4.Unless the written approval of the Environmental Officer, DMP is first obtained, the use of drilling rigs, scrapers, graders, bulldozers, backhoes or other mechanised equipment for surface disturbance or the excavation of costeans is prohibited. Following approval, all topsoil being removed ahead of mining operations and separately stockpiled for replacement after backfilling and/or completion of operations.

5.The Licensee notifying the holder of any underlying pastoral or grazing lease by telephone or in person, or by registered post if contact cannot be made, prior to undertaking airborne geophysical surveys or any ground disturbing activities utilising equipment such as scrapers, graders, bulldozers, backhoes, drilling rigs, water carting equipment or other mechanised equipment.

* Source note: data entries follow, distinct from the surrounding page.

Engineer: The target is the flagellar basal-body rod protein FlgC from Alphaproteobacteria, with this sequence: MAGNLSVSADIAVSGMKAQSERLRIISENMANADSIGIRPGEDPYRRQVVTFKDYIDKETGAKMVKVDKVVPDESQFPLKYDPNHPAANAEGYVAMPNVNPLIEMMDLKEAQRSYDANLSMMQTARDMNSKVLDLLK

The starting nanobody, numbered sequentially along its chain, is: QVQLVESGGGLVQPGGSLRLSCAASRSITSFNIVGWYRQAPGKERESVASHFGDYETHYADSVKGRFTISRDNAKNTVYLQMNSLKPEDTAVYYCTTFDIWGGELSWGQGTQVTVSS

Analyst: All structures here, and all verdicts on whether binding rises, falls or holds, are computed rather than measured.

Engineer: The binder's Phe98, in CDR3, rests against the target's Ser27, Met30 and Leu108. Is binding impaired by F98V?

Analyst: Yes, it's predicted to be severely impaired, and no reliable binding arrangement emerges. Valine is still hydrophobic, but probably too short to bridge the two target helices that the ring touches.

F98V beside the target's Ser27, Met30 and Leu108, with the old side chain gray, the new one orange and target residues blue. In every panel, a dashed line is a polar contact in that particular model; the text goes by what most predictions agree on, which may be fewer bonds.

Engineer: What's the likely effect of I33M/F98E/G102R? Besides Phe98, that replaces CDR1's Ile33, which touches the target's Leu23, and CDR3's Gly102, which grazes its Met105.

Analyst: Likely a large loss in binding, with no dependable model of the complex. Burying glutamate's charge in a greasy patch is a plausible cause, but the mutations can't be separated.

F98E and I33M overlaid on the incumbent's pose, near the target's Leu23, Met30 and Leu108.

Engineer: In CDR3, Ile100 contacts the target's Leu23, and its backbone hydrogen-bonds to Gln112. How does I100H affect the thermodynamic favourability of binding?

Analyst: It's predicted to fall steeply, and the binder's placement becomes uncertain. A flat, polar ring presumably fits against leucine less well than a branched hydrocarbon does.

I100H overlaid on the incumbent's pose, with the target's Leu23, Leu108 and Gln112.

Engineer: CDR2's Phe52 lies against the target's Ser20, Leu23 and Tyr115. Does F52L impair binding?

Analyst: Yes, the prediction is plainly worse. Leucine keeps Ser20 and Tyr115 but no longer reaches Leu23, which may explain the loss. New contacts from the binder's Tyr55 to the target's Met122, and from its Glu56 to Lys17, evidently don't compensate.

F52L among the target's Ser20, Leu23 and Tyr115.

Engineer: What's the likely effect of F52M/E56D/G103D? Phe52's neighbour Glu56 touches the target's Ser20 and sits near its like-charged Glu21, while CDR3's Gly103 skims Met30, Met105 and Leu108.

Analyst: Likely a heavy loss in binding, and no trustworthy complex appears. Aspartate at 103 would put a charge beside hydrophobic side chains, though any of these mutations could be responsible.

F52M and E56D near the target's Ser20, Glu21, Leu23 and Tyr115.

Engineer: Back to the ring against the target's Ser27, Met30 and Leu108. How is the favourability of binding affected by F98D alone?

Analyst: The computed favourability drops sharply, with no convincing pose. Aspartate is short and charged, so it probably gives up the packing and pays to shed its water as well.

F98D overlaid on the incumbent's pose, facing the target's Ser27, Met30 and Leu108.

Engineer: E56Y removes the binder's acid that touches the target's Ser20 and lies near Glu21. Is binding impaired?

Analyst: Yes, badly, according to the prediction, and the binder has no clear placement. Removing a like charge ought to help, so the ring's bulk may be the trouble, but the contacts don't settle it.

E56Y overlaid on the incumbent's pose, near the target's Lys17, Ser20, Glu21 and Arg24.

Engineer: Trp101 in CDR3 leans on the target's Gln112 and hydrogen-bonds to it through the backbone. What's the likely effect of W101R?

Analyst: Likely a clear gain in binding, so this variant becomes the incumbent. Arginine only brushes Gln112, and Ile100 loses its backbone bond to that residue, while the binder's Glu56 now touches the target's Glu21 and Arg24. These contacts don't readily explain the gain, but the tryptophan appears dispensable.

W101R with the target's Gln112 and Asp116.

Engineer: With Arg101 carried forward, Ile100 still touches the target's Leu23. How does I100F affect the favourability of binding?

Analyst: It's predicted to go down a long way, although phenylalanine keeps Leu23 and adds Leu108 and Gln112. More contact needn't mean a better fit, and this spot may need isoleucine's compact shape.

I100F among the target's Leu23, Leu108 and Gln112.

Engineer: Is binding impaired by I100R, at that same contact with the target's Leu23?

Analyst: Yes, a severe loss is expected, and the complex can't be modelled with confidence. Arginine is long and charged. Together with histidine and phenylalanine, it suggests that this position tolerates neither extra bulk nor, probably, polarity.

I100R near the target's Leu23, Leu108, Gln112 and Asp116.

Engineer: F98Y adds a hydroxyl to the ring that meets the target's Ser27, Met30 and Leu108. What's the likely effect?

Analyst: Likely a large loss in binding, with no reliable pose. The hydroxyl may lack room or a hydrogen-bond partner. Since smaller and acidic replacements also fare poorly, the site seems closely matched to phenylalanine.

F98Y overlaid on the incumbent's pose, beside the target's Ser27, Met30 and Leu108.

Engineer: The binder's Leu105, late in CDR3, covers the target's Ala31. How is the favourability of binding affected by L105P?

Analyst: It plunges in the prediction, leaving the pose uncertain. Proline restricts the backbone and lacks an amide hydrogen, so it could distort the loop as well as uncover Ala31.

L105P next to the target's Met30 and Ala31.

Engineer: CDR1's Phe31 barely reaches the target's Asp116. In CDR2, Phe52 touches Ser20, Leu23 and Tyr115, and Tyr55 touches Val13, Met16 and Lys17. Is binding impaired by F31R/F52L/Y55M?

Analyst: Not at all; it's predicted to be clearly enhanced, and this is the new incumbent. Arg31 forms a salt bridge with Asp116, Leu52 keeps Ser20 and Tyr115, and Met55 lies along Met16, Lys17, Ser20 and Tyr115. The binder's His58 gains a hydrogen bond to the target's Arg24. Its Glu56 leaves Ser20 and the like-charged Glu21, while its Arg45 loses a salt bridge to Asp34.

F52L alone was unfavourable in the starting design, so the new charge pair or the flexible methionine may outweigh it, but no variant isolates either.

6.The Licensee or transferee, as the case may be, shall within thirty (30) days of receiving written notification of:

a.the grant of the Licence; or

b.registration of a transfer introducing a new Licensee;

advise, by registered post, the holder of any underlying pastoral or grazing lease details of the grant or transfer.

Endorsements

1.The Licensee’s attention is drawn to the provisions of the Aboriginal Heritage Act 1972 and any related Regulations thereunder.

2.The Licensee’s attention is drawn to the Environmental Protection Act 1986 and the Environmental Protection (Clearing of Native Vegetation) Regulations 2004, which provides for the protection of all native vegetation from damage unless prior permission is obtained.

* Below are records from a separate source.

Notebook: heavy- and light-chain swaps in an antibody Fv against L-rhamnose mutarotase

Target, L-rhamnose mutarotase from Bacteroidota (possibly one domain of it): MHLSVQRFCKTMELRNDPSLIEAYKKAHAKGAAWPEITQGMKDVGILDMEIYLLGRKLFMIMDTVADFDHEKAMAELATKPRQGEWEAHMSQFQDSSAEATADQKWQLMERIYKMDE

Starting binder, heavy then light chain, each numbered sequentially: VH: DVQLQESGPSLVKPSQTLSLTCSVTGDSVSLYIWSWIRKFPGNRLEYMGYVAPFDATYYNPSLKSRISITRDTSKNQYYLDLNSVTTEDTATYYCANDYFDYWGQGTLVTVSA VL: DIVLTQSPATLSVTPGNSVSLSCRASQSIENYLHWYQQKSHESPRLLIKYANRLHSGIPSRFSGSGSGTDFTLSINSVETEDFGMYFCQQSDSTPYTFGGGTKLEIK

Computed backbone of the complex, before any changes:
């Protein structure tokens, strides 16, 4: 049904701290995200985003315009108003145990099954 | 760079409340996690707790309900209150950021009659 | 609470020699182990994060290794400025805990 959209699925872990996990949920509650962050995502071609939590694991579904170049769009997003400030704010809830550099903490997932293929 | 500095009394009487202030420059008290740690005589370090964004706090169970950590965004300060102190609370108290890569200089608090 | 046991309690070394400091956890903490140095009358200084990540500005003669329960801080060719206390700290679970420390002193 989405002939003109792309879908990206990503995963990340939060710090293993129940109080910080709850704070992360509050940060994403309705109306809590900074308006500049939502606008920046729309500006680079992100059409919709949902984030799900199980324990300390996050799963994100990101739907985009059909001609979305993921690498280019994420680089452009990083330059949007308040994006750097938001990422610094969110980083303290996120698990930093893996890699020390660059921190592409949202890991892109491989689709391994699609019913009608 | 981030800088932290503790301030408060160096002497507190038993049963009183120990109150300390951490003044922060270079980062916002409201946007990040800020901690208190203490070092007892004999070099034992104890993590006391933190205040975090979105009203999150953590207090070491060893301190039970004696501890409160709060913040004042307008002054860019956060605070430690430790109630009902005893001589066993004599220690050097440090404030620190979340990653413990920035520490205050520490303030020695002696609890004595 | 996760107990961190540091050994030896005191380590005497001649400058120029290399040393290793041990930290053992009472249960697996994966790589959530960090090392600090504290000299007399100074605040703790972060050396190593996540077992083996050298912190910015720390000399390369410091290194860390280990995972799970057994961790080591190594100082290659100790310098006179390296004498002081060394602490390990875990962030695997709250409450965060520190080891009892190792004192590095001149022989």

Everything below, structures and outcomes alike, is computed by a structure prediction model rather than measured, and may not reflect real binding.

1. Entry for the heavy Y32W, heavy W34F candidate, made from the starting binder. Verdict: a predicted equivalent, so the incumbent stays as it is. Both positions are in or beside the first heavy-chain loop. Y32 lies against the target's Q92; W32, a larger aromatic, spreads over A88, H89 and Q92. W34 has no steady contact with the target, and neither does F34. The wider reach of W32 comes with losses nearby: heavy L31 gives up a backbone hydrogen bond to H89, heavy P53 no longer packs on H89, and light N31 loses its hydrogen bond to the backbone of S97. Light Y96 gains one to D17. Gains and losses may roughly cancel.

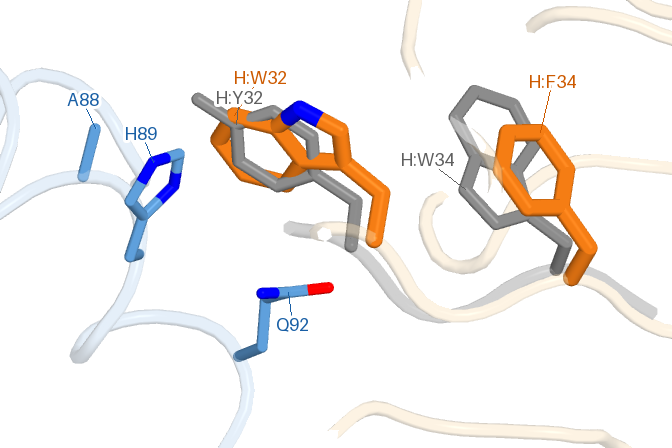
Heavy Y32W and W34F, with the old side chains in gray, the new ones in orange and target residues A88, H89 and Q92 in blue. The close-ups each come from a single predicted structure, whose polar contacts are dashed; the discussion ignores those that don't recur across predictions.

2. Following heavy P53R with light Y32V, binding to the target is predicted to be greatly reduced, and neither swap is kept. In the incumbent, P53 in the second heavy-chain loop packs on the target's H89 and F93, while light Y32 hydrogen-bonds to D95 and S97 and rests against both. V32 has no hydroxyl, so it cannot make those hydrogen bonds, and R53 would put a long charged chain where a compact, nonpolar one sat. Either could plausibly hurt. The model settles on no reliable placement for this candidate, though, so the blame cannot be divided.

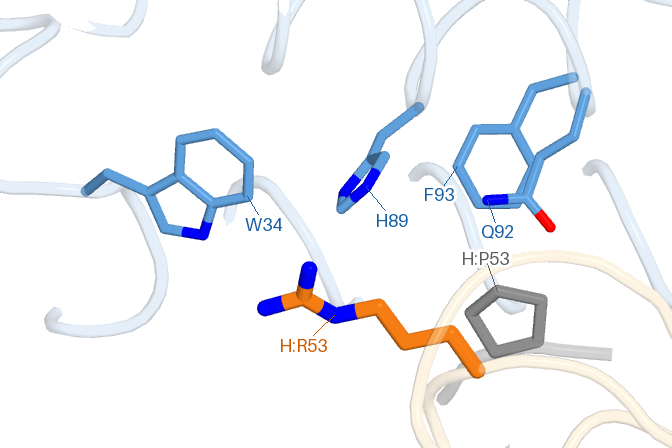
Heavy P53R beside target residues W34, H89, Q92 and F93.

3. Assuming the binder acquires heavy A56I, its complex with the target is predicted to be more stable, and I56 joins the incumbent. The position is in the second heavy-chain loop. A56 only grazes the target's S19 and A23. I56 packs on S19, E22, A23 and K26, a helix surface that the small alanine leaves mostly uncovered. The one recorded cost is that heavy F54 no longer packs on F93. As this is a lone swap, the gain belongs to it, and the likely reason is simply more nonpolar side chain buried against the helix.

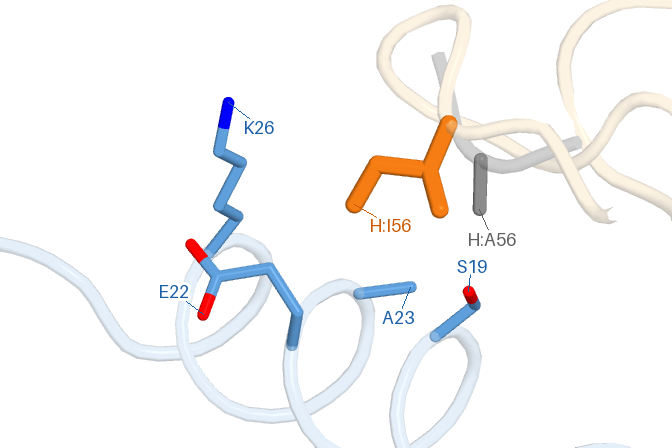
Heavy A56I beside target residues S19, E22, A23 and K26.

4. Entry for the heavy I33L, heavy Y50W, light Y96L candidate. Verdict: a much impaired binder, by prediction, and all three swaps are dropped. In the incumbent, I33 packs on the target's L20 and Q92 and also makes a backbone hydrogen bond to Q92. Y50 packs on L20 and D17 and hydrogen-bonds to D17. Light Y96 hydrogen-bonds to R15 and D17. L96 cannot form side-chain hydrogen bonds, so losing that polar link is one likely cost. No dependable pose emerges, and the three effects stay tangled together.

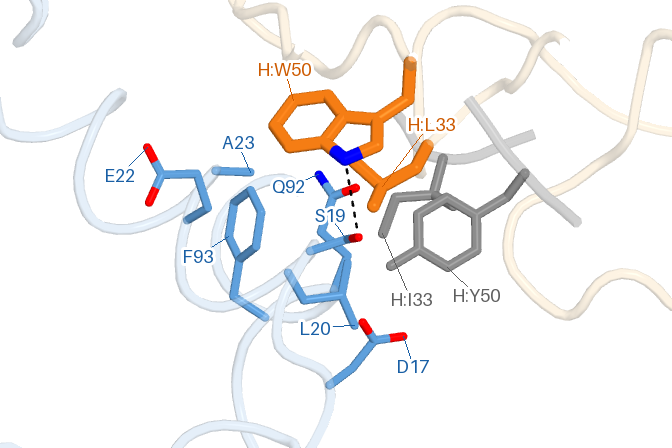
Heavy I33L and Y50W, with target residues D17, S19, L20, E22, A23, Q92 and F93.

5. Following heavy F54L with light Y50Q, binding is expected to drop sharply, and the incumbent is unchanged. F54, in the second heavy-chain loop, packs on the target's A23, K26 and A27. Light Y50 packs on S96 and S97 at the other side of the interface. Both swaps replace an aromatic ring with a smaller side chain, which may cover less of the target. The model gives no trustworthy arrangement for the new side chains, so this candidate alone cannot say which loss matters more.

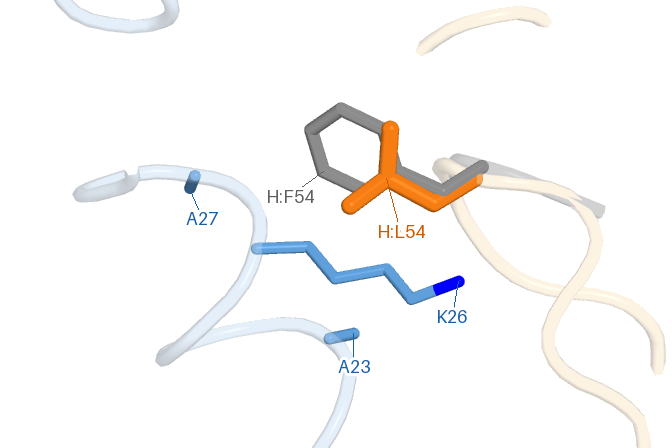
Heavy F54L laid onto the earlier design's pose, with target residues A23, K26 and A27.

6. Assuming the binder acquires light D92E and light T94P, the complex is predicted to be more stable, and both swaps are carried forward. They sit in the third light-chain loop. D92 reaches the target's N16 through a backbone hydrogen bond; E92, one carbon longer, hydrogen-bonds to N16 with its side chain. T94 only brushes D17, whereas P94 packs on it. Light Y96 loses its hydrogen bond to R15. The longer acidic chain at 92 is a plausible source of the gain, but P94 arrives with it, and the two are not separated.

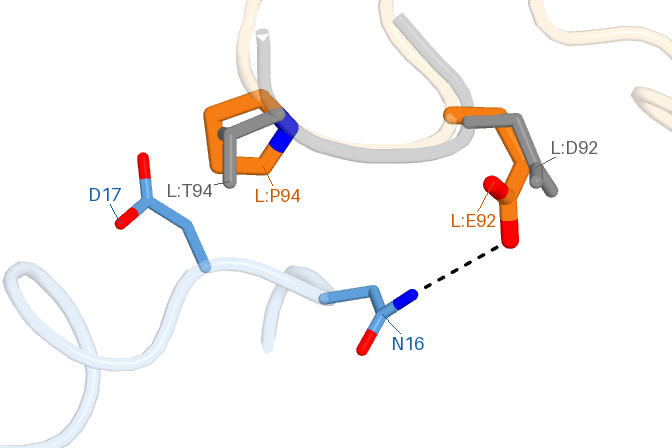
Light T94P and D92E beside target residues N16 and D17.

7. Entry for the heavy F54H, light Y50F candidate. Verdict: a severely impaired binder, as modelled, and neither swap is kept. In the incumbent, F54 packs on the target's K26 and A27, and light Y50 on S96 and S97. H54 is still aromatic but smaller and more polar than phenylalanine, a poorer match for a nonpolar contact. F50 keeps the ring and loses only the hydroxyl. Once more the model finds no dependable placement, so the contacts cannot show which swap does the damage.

In respect to Water Resource Management Areas (WRMA) the following endorsements apply:

3.The Licensee’s attention is drawn to the provisions of the:

·Water Conservation Act, 1976

·Rights in Water and Irrigation Act, 1914

·Metropolitan Water Supply, Sewerage and Drainage Act, 1909

·Country Areas Water Supply Act, 1947

·Water Agencies (Powers) Act 1984

·Water Resources Legislation Amendment Act 2007

4.The rights of ingress to and egress from the mining tenement being at all reasonable times preserved to officers of Department of Water (DoW) for inspection and investigation purposes.

5.The storage and disposal of petroleum hydrocarbons, chemicals and potentially hazardous substances being in accordance with the current published version of the DoWs relevant Water Quality Protection Notes and Guidelines for mining and mineral processing.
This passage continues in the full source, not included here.